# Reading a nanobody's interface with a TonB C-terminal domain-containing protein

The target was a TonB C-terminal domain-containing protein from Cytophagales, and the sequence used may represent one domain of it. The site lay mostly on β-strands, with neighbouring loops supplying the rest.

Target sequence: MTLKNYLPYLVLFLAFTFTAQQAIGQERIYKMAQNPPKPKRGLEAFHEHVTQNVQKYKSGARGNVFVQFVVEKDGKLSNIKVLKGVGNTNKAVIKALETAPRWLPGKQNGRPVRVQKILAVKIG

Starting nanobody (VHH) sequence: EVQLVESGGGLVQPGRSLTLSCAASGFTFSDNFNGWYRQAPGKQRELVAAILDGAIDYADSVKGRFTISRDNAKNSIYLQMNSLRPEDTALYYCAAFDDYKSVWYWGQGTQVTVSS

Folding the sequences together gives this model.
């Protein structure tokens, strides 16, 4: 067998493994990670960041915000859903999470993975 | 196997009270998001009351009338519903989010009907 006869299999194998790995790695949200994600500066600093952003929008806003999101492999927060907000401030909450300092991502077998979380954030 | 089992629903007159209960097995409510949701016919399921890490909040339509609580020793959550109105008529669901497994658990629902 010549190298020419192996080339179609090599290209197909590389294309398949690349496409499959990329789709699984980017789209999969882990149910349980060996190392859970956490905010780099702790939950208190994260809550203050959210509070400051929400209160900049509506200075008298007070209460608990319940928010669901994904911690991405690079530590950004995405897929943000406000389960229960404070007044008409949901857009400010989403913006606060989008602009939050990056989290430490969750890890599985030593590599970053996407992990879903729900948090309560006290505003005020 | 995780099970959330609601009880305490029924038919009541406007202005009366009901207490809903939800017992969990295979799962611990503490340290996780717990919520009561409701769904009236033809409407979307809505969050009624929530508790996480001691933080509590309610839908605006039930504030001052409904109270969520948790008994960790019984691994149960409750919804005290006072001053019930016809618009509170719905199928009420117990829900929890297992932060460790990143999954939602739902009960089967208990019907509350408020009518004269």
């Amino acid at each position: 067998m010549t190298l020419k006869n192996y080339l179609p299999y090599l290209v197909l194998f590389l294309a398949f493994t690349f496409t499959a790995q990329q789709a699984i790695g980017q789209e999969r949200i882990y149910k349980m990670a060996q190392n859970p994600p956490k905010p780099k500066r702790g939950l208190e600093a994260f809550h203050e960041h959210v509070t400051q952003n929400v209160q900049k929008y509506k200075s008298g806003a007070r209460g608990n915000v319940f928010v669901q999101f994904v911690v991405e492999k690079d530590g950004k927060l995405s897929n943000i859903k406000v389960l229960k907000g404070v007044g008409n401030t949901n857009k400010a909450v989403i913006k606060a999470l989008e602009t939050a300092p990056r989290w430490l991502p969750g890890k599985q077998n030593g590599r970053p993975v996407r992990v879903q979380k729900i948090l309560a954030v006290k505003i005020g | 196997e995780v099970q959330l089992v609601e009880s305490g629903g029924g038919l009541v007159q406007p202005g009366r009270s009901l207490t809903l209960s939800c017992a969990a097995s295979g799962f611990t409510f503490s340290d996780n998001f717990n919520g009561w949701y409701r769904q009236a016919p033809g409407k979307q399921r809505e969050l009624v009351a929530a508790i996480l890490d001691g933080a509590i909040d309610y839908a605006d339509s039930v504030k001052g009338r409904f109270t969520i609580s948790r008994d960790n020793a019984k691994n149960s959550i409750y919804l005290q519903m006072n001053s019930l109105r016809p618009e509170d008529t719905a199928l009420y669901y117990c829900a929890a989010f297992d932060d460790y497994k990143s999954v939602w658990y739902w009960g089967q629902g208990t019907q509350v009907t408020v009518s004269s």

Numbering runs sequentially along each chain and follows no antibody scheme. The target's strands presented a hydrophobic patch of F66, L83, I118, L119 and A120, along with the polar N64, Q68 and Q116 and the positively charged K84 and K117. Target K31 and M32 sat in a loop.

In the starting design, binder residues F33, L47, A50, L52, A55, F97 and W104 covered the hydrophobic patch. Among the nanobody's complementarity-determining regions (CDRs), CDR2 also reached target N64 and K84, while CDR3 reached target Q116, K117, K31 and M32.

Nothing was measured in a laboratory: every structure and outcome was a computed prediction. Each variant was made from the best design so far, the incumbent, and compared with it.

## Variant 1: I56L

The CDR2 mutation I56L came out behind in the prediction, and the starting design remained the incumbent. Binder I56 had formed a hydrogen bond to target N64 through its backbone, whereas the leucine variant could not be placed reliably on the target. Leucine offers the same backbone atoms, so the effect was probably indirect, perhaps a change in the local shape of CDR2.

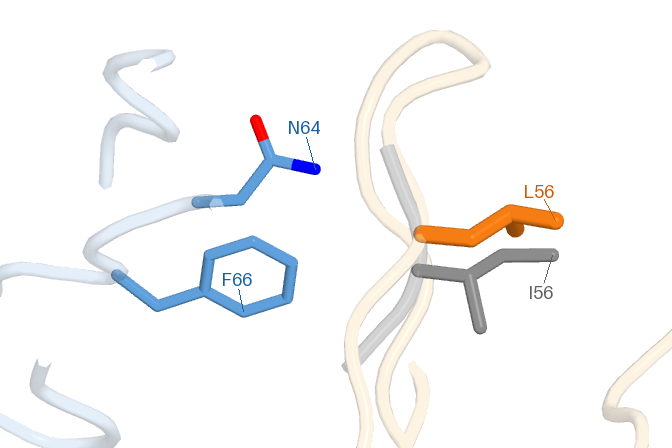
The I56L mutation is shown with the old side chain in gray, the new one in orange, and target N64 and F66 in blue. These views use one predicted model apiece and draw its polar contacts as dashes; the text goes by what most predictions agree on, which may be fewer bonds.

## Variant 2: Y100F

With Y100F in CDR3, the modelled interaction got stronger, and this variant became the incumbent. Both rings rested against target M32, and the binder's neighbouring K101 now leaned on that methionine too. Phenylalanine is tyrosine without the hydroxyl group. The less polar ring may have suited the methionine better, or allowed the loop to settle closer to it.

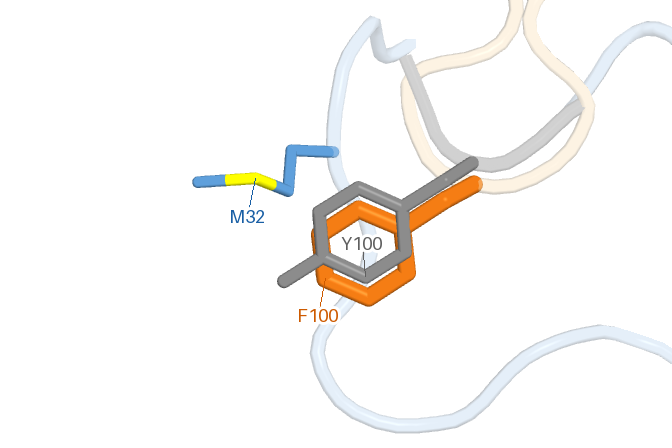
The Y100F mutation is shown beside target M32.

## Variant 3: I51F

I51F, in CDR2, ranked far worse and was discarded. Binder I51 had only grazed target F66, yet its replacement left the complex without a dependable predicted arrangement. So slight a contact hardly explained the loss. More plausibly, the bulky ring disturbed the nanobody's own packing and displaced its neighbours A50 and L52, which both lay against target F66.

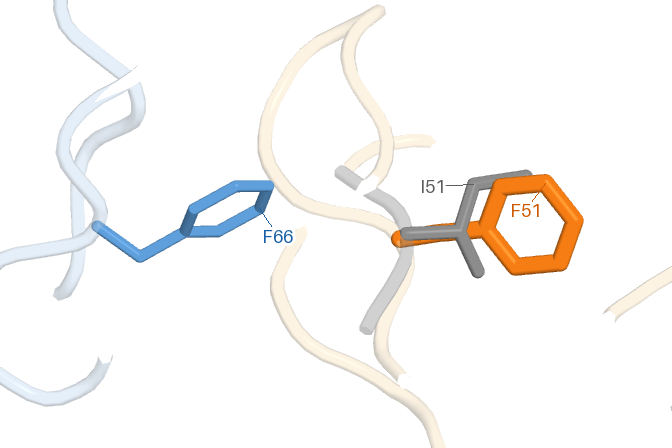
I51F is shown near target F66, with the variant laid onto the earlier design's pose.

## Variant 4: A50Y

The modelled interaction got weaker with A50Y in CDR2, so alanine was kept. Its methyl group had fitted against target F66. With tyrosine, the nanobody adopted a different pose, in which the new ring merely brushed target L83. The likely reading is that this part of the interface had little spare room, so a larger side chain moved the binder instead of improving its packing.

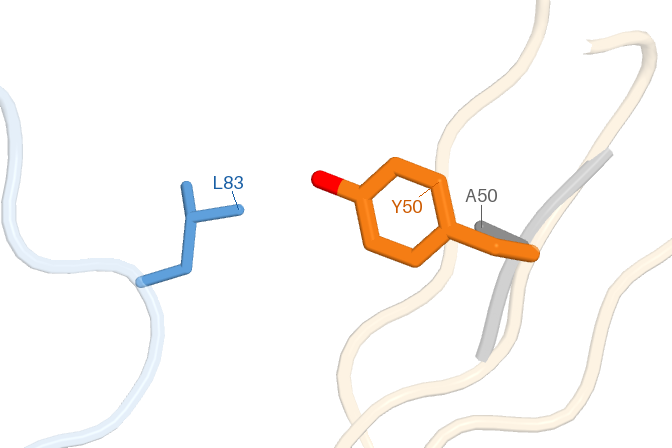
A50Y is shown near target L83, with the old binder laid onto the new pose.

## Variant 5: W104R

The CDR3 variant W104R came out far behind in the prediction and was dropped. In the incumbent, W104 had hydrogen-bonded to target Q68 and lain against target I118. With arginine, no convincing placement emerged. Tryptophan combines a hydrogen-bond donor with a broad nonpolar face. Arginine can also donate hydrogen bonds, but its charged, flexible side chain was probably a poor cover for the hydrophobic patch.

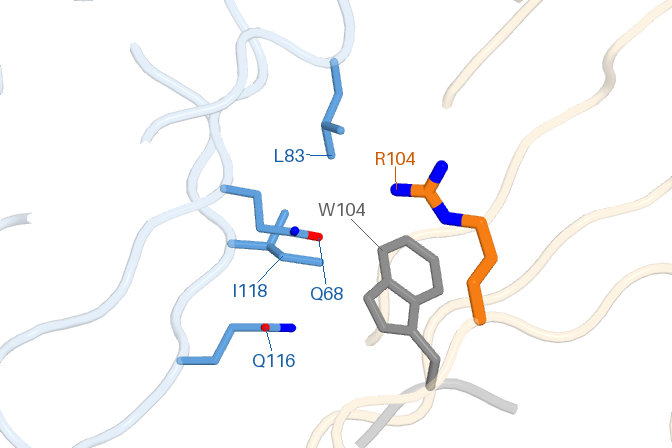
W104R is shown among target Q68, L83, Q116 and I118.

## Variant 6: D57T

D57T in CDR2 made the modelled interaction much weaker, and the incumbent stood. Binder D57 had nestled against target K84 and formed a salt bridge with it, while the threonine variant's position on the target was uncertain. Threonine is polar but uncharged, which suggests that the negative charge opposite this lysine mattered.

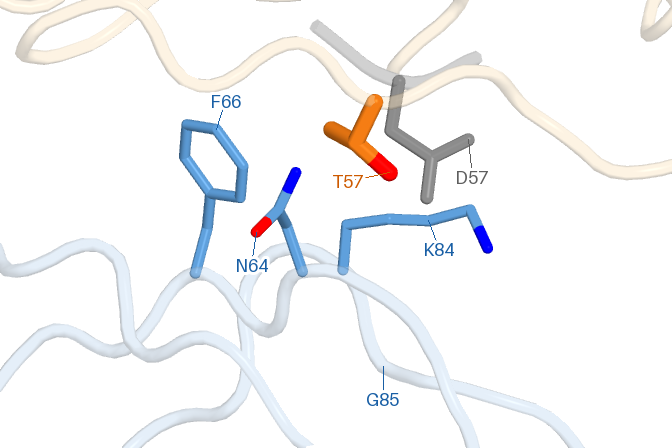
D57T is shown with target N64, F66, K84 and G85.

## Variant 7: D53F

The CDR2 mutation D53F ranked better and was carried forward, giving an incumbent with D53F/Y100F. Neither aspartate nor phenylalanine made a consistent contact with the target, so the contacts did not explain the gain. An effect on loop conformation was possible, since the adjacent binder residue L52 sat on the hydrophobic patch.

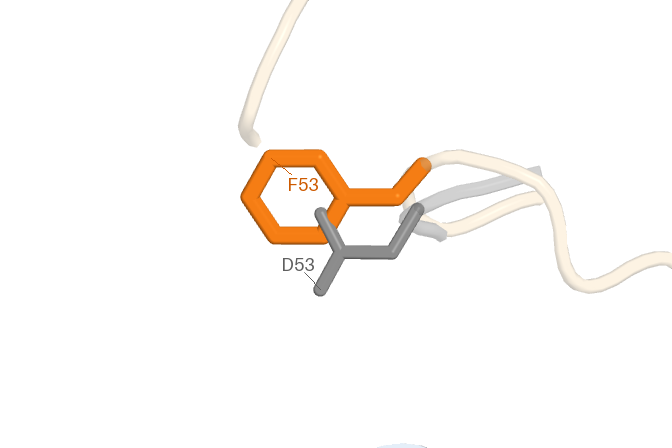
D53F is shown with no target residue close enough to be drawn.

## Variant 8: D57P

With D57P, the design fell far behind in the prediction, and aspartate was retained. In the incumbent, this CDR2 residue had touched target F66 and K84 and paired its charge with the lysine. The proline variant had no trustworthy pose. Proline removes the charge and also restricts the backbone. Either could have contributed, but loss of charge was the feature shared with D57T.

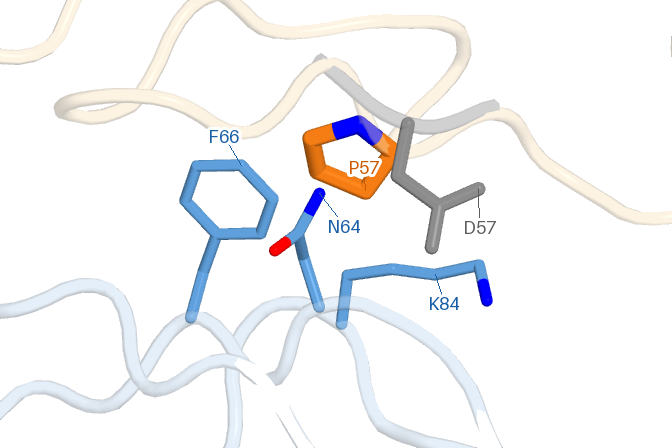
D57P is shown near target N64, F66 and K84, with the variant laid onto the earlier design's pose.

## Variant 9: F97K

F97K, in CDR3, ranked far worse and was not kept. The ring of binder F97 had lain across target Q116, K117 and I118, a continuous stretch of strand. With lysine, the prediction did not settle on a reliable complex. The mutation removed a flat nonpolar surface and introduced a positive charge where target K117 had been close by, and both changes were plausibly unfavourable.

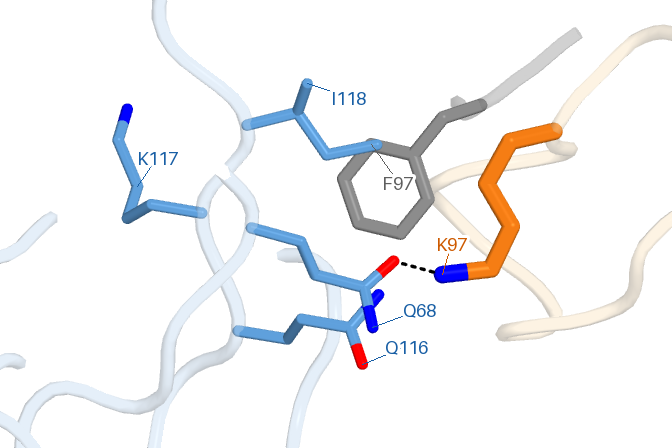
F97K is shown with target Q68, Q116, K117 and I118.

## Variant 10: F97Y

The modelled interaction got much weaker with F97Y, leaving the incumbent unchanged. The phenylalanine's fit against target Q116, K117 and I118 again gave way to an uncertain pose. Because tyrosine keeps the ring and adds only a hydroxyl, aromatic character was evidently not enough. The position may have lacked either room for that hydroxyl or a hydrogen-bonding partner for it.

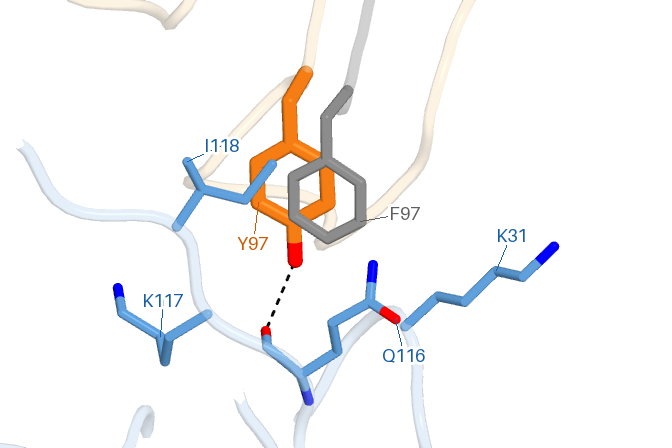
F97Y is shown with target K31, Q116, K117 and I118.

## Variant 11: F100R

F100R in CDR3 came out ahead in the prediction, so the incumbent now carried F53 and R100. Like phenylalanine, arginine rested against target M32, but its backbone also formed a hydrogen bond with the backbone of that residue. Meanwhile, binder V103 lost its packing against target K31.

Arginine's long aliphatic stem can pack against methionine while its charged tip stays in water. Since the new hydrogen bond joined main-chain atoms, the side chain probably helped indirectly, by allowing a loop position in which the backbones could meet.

————

__Required work__
Copy nothing but the lines above from the one with "A50Y is shown" to the one with "## Variant 8: D57P", inclusive, word for word. Leave every picture out.

__Answer for this exercise__
A50Y is shown near target L83, with the old binder laid onto the new pose.

## Variant 5: W104R

The CDR3 variant W104R came out far behind in the prediction and was dropped. In the incumbent, W104 had hydrogen-bonded to target Q68 and lain against target I118. With arginine, no convincing placement emerged. Tryptophan combines a hydrogen-bond donor with a broad nonpolar face. Arginine can also donate hydrogen bonds, but its charged, flexible side chain was probably a poor cover for the hydrophobic patch.

W104R is shown among target Q68, L83, Q116 and I118.

## Variant 6: D57T

D57T in CDR2 made the modelled interaction much weaker, and the incumbent stood. Binder D57 had nestled against target K84 and formed a salt bridge with it, while the threonine variant's position on the target was uncertain. Threonine is polar but uncharged, which suggests that the negative charge opposite this lysine mattered.

D57T is shown with target N64, F66, K84 and G85.

## Variant 7: D53F

The CDR2 mutation D53F ranked better and was carried forward, giving an incumbent with D53F/Y100F. Neither aspartate nor phenylalanine made a consistent contact with the target, so the contacts did not explain the gain. An effect on loop conformation was possible, since the adjacent binder residue L52 sat on the hydrophobic patch.

D53F is shown with no target residue close enough to be drawn.

## Variant 8: D57P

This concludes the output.